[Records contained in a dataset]
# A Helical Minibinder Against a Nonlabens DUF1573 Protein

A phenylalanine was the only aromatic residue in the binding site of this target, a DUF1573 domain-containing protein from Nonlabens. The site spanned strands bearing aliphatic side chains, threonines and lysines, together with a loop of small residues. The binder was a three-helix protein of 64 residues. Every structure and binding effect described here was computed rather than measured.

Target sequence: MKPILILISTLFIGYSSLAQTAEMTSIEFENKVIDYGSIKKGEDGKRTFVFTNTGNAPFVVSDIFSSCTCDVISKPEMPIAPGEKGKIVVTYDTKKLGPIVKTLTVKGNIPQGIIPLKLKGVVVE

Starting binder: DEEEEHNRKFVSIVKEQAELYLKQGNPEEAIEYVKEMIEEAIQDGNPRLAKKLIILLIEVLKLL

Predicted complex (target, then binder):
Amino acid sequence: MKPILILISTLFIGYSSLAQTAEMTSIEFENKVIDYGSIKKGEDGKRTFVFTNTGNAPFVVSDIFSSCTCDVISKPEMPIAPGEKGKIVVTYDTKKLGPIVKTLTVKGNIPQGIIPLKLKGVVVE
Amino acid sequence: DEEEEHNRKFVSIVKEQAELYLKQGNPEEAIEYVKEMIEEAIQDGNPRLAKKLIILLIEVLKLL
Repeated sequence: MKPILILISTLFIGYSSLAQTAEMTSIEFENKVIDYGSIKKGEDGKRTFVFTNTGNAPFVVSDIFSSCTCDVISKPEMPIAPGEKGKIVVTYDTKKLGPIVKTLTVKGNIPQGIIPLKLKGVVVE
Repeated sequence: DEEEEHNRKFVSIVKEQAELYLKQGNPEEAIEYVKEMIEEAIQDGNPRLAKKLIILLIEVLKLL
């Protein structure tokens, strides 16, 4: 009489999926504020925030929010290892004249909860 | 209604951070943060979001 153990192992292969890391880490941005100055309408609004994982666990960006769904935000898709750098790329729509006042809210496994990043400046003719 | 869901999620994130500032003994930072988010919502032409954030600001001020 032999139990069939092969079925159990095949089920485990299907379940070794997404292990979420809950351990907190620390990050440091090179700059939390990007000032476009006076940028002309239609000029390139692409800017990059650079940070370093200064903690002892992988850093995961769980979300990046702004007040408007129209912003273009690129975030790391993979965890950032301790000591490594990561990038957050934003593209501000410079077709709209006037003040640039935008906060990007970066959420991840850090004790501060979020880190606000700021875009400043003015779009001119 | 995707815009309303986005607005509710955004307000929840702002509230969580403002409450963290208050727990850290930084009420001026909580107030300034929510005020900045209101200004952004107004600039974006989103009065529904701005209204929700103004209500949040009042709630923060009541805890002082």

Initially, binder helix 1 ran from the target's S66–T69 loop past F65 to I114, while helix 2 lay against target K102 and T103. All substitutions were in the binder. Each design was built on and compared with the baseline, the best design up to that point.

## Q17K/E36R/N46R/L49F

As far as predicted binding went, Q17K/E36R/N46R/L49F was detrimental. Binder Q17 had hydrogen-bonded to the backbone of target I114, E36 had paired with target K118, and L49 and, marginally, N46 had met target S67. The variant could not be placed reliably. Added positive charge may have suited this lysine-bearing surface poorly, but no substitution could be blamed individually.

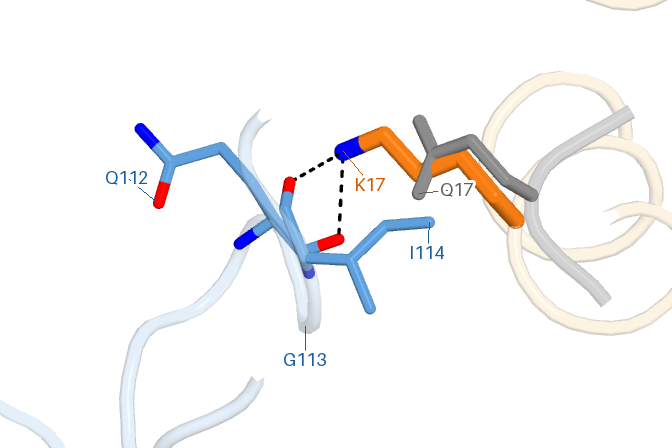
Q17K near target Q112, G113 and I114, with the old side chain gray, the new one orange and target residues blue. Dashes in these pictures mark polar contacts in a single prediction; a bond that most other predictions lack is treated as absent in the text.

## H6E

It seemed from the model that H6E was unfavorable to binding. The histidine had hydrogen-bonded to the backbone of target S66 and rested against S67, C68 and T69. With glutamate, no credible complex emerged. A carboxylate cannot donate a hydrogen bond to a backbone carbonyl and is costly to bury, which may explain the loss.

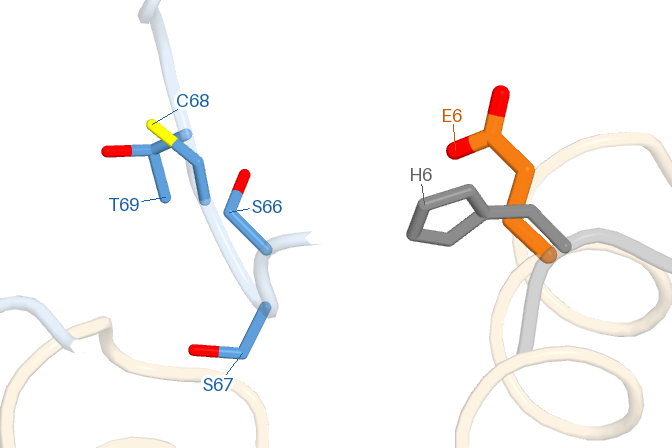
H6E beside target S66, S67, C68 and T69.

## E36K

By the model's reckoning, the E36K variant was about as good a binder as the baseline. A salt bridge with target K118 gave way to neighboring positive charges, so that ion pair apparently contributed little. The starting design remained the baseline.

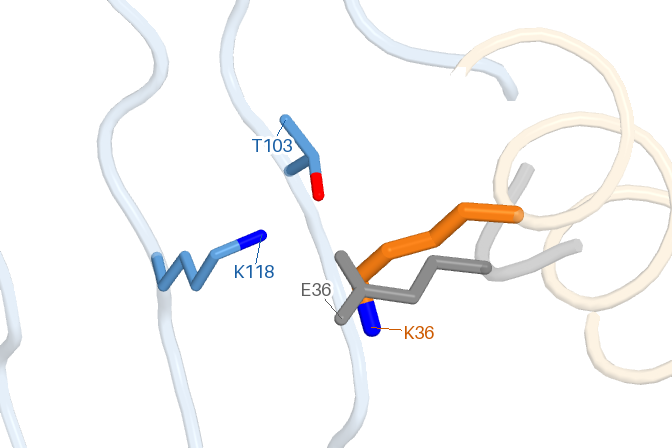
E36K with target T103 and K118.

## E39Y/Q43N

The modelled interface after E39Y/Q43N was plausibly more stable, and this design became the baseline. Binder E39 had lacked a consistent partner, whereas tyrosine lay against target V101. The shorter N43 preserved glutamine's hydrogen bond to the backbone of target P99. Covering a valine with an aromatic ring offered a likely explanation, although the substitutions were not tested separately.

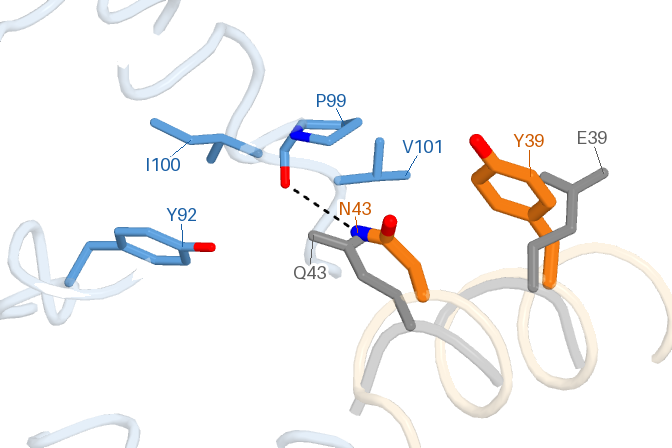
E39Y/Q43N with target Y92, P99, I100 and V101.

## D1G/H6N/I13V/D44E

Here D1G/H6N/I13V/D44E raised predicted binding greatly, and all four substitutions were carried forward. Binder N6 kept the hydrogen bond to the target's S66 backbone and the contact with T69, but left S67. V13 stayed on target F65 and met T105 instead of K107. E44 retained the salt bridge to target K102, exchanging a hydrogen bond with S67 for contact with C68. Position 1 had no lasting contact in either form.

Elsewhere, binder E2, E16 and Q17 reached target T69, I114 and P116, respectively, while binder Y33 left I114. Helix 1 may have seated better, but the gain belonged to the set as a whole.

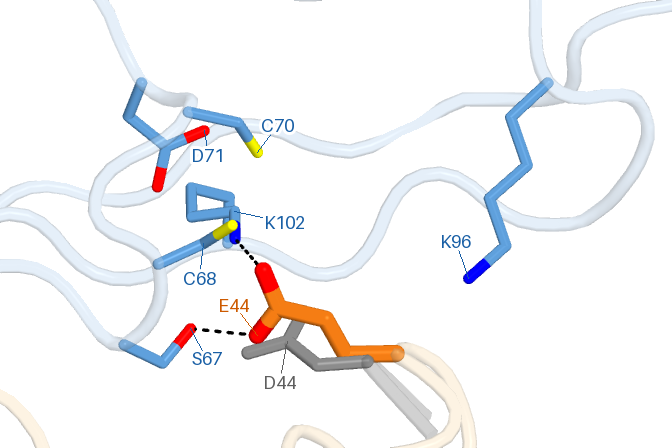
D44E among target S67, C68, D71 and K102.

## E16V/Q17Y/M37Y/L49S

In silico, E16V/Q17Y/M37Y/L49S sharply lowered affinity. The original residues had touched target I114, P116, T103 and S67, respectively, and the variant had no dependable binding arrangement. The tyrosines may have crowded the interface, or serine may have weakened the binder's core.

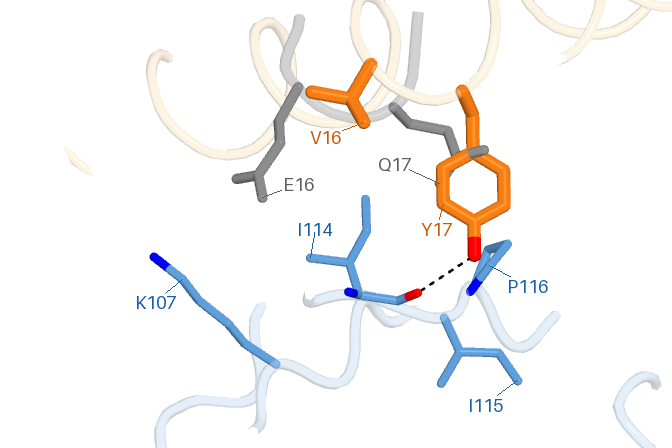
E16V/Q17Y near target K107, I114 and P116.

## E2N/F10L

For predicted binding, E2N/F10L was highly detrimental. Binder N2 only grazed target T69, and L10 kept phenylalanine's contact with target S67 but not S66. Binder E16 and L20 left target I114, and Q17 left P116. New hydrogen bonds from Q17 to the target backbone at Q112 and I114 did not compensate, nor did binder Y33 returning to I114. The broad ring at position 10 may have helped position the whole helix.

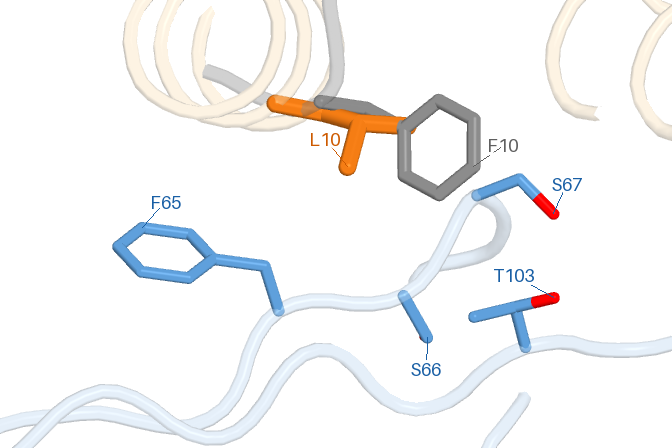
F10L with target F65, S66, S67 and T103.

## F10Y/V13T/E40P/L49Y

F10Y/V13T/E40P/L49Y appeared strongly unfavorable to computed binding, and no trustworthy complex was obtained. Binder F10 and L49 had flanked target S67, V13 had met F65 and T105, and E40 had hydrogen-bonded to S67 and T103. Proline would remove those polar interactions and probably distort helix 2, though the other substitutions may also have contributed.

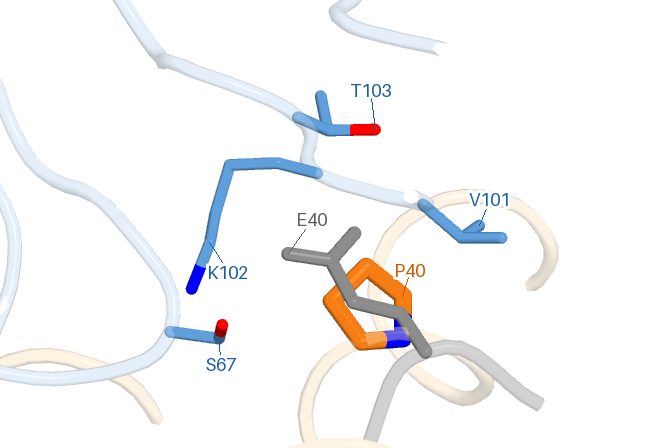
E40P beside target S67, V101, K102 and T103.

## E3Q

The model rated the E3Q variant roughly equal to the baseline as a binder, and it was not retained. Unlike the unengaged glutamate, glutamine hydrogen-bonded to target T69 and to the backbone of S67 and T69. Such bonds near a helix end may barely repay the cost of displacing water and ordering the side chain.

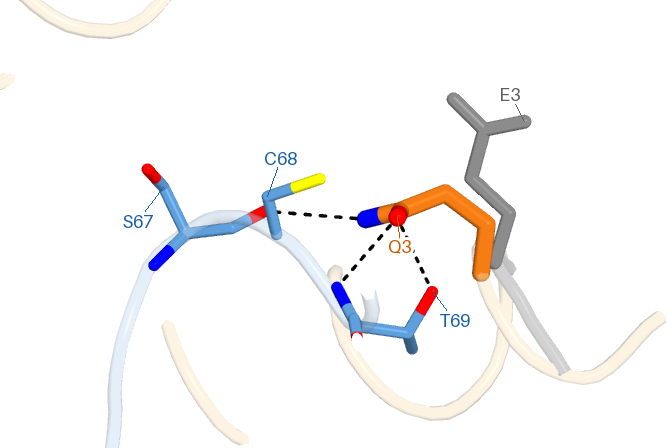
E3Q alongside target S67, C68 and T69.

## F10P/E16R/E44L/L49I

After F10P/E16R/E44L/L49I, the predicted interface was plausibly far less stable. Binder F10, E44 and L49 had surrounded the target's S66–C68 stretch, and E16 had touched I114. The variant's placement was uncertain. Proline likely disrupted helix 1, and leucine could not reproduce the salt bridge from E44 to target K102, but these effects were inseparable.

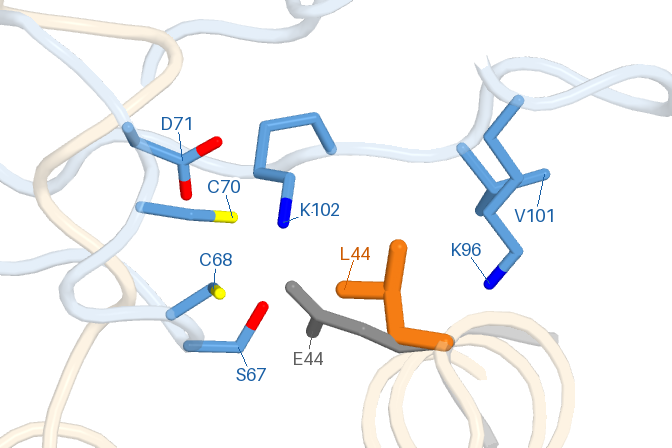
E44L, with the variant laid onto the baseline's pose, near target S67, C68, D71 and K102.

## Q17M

Work item: Nothing but the lines from the one containing "## F10P/E16R/E44L/L49I" through the end of the entries is to be retyped, exactly as written and without pictures.

Your response:
## F10P/E16R/E44L/L49I

After F10P/E16R/E44L/L49I, the predicted interface was plausibly far less stable. Binder F10, E44 and L49 had surrounded the target's S66–C68 stretch, and E16 had touched I114. The variant's placement was uncertain. Proline likely disrupted helix 1, and leucine could not reproduce the salt bridge from E44 to target K102, but these effects were inseparable.

E44L, with the variant laid onto the baseline's pose, near target S67, C68, D71 and K102.

## Q17M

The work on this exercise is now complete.